Per insolvenza si intende la situazione in cui un soggetto economico non riesce più a soddisfare le proprie obbligazioni; una situazione che può provocare anche la dichiarazione del fallimento. Ebbene, in queste complicate settimane, il numero di pmi in bilico è cresciuto (e continuerà a crescere) a vista d'occhio. Complice il lockdown, molti negozi sono chiusi e, nonostante le vaghe promesse del governo su prestiti e aiuti, tanti proprietari non sanno se dopo il 4 maggio saranno ancora in grado di rialzare le saracinesche.
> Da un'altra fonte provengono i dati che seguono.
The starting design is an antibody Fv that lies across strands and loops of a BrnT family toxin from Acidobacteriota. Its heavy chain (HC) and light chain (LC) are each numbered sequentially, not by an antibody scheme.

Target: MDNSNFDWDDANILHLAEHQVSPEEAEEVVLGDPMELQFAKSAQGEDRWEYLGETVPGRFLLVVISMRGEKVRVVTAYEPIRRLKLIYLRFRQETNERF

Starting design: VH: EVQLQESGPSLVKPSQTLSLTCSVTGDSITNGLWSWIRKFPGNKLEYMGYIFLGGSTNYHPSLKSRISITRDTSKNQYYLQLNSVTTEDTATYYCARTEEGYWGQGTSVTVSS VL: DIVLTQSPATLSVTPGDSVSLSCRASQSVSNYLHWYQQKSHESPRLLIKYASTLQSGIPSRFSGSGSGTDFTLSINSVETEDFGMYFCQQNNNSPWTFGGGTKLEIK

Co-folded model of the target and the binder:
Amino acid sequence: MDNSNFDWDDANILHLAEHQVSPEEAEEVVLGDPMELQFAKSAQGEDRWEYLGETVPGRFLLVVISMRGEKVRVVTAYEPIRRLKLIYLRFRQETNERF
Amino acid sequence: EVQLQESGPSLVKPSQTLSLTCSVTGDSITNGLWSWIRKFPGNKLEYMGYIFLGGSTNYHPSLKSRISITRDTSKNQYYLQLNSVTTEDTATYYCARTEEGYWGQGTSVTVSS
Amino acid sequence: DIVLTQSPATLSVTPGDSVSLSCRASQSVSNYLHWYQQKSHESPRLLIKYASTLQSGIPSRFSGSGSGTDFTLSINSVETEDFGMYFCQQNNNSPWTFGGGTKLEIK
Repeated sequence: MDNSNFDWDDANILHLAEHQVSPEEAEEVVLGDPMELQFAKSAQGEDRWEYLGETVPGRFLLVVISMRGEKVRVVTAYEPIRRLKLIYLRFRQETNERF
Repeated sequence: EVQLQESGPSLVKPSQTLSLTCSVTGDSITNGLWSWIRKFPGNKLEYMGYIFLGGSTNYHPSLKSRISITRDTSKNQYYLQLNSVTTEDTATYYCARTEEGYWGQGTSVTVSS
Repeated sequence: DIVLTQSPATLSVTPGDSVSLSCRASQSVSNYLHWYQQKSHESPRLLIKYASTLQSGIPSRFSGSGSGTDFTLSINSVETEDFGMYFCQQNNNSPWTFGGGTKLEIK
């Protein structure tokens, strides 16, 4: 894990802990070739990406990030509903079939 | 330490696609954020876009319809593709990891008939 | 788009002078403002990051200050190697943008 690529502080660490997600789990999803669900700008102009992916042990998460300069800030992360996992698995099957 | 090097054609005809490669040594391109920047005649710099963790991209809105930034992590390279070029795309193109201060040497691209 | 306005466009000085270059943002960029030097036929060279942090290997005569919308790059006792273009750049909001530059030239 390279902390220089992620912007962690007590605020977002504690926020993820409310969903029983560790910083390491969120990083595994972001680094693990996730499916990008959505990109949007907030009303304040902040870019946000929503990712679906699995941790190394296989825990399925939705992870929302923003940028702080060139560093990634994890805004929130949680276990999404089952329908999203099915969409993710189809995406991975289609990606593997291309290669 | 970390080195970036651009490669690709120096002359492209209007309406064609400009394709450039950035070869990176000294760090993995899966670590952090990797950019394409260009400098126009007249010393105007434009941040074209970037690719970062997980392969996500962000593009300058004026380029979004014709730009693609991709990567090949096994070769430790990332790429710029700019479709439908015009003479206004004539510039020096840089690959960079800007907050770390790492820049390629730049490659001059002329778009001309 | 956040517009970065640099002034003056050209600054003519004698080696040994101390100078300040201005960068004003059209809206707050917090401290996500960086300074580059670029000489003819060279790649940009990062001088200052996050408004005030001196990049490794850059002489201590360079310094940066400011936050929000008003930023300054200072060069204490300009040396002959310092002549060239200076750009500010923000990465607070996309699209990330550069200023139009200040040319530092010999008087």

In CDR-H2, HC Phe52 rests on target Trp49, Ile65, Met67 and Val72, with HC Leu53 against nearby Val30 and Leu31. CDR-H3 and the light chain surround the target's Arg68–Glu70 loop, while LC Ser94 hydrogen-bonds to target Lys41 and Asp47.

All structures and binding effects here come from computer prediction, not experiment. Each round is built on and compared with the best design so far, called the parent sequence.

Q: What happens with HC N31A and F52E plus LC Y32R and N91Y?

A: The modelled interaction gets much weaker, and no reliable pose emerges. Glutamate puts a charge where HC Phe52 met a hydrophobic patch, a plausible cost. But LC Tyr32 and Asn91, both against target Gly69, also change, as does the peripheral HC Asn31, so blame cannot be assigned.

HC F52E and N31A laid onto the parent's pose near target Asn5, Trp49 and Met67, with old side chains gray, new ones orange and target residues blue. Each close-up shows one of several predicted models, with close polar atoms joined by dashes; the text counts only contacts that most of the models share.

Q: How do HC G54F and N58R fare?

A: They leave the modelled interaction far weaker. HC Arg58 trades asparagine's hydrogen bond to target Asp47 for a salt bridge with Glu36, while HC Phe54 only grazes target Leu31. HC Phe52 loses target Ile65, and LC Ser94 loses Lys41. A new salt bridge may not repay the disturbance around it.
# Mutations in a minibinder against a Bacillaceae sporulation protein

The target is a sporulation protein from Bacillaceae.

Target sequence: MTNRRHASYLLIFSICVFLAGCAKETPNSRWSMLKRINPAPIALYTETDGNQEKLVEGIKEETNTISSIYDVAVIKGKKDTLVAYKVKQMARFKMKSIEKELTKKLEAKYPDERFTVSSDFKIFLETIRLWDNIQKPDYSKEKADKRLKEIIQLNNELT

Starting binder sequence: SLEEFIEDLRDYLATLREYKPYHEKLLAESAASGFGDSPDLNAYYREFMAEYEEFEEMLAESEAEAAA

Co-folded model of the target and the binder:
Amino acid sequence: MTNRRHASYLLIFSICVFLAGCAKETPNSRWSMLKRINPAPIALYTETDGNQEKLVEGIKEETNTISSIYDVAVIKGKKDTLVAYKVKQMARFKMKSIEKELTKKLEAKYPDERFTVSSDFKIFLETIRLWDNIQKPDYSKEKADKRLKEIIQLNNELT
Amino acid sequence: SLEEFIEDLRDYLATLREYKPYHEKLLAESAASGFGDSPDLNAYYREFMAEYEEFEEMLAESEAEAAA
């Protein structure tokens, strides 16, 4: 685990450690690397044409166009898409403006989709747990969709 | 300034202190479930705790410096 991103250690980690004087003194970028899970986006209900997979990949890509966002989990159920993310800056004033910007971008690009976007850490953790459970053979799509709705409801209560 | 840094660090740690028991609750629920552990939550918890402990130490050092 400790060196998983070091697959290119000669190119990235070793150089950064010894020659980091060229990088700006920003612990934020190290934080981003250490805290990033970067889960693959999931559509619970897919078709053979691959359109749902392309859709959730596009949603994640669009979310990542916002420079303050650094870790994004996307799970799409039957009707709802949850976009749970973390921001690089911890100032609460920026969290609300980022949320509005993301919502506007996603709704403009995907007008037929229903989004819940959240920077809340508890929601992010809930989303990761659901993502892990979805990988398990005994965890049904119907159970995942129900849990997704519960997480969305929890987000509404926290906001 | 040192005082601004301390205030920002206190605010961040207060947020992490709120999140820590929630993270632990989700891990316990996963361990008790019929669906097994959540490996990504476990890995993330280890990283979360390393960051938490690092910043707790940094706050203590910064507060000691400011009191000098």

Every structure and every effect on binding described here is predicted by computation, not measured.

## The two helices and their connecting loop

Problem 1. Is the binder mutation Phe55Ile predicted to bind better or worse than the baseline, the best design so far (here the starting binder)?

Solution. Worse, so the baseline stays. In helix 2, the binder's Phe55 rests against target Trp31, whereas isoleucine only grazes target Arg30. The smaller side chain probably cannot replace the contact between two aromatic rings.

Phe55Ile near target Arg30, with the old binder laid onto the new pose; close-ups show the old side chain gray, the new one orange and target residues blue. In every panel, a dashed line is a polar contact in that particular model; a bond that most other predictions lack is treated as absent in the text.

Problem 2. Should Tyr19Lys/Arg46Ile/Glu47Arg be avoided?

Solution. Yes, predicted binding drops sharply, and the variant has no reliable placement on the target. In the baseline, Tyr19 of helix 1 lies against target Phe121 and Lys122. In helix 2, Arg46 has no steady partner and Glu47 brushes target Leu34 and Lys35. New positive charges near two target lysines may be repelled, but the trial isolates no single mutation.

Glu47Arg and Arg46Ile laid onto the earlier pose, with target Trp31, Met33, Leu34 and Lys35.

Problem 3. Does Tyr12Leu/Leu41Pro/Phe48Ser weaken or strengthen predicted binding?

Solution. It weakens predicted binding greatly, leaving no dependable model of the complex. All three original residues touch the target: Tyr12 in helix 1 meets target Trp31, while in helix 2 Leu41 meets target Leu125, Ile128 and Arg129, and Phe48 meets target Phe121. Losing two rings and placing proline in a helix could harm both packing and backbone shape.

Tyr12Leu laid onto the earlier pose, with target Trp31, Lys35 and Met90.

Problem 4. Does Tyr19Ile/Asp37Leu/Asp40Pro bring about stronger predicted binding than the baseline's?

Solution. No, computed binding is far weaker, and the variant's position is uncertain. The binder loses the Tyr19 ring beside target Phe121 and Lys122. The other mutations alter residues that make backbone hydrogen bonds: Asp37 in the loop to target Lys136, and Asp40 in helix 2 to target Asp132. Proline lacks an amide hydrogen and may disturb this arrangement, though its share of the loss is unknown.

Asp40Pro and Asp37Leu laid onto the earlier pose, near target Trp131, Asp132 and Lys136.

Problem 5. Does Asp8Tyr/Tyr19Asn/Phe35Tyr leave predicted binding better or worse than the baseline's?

Come spiega Il Sole 24 Ore, in Italia c'è una bomba ad orologeria che potrebbe esplodere da un momento all'altro. Le imprese sono a secco di liquidità, e poco importa se fino a settembre non è prevista alcuna iscrizione per i mancati pagamenti nella Centrale dei rischi. Già, perché il problema è solo rimandato a dopo l'estate. Quella messa sul tavolo dall'esecutivo, insomma, è una moratoria che semplicemente posticipa gli effetti derivanti dal tracollo dei mancati ricavi.

Una bomba a orologeria

Il dl 18/2020, quello che per intendersi è stato soprannominato ''cura Italia'', e il successivo dl 23/2020, il ''decreto liquidità'', rischiano di essere dei buchi dell'acqua per molte pmi. Il mondo delle piccole imprese, infatti, ha segnalato criticità e inadeguatezze del sistema bancario, chiamato ad adempiere alle disposizioni contenute nei provvedimenti appena citati. Per cercare di risolvere la faccenda si sono attivate l'Abi e la Banca d'Italia, con quest'ultima che ha garantito il proprio impegno per ''monitorare l'allineamento degli istituti bancari alle indicazioni normative''.

Eppure, a fotografare la situazione, troviamo diversi bollettini non proprio rassicuranti. In quello di Palazzo Koch risalente allo scorso 17 aprile si fa presente che ''il flusso di nuovi crediti deteriorati in rapporto al totale dei finanziamenti è rimasto stabile all' 1,3 per cento, al netto dei fattori stagionali e in ragione d' anno''. Come se non bastasse il Pil sta facendo i conti con una frenata dello 0,5 per cento a settimana. Il rapporto Cerved rating agency è ancora più esplicito e paventa per le pmi italiane un rischio di fallimento del 10,4%.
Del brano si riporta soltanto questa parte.